Data for processing:
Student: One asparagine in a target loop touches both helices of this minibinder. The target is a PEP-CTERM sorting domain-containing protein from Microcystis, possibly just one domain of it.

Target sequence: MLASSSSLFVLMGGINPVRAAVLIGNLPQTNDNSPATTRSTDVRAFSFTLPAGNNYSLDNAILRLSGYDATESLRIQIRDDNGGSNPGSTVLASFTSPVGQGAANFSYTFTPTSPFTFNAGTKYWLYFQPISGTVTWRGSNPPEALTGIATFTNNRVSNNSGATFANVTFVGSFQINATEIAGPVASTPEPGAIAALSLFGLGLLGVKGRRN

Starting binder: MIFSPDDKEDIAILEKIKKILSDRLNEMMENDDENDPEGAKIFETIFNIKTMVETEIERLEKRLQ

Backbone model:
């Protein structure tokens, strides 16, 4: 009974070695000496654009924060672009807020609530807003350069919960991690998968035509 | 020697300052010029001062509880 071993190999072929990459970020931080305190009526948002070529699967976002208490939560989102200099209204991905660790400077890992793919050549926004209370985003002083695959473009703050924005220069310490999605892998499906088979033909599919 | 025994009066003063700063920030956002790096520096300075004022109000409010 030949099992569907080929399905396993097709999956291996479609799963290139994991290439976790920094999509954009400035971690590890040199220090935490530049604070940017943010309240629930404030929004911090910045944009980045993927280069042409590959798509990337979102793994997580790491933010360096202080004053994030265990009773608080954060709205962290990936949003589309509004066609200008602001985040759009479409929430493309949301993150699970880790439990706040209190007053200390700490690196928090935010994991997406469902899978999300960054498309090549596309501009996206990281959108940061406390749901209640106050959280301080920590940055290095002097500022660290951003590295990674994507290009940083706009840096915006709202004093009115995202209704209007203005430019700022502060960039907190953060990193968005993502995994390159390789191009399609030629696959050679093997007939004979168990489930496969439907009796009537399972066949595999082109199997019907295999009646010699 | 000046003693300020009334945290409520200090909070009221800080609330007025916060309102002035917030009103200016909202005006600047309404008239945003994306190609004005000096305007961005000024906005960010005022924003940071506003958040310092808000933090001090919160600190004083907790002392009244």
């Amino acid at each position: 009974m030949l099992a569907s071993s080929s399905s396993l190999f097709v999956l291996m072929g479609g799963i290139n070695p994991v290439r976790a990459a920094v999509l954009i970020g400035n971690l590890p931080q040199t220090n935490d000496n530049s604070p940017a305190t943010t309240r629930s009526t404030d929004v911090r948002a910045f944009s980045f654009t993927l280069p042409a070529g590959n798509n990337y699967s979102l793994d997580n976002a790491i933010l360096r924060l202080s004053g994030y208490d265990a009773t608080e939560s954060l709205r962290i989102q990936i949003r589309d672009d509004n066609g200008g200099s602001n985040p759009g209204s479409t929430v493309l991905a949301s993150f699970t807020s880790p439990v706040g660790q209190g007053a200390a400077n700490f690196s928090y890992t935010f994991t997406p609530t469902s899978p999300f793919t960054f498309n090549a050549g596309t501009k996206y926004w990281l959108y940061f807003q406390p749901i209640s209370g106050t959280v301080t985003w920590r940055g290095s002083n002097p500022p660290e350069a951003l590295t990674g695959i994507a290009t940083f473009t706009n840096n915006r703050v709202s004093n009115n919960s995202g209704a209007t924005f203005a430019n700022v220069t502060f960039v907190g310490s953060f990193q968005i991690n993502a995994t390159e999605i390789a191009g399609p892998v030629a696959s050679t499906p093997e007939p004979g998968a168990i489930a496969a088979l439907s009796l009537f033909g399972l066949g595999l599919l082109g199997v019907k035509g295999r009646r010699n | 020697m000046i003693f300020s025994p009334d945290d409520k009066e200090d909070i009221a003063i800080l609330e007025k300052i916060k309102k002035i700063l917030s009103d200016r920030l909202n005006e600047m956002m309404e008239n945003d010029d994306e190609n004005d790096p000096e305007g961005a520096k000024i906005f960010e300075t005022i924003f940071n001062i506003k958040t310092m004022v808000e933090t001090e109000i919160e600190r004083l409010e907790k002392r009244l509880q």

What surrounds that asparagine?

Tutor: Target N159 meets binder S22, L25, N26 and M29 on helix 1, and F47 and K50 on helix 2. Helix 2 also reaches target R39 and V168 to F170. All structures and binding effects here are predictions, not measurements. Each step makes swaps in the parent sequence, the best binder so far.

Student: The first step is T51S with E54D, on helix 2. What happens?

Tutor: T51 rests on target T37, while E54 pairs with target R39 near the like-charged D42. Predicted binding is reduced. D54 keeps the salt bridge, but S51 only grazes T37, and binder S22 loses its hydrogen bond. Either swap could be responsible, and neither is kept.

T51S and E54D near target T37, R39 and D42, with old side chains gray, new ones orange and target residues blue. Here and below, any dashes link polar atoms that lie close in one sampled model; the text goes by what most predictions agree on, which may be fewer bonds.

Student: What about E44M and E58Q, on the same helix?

What the task requires: Which lines of the listing contain the string "that"? Copy each of them.

Completed task:
What surrounds that asparagine?
T51S and E54D near target T37, R39 and D42, with old side chains gray, new ones orange and target residues blue. Here and below, any dashes link polar atoms that lie close in one sampled model; the text goes by what most predictions agree on, which may be fewer bonds.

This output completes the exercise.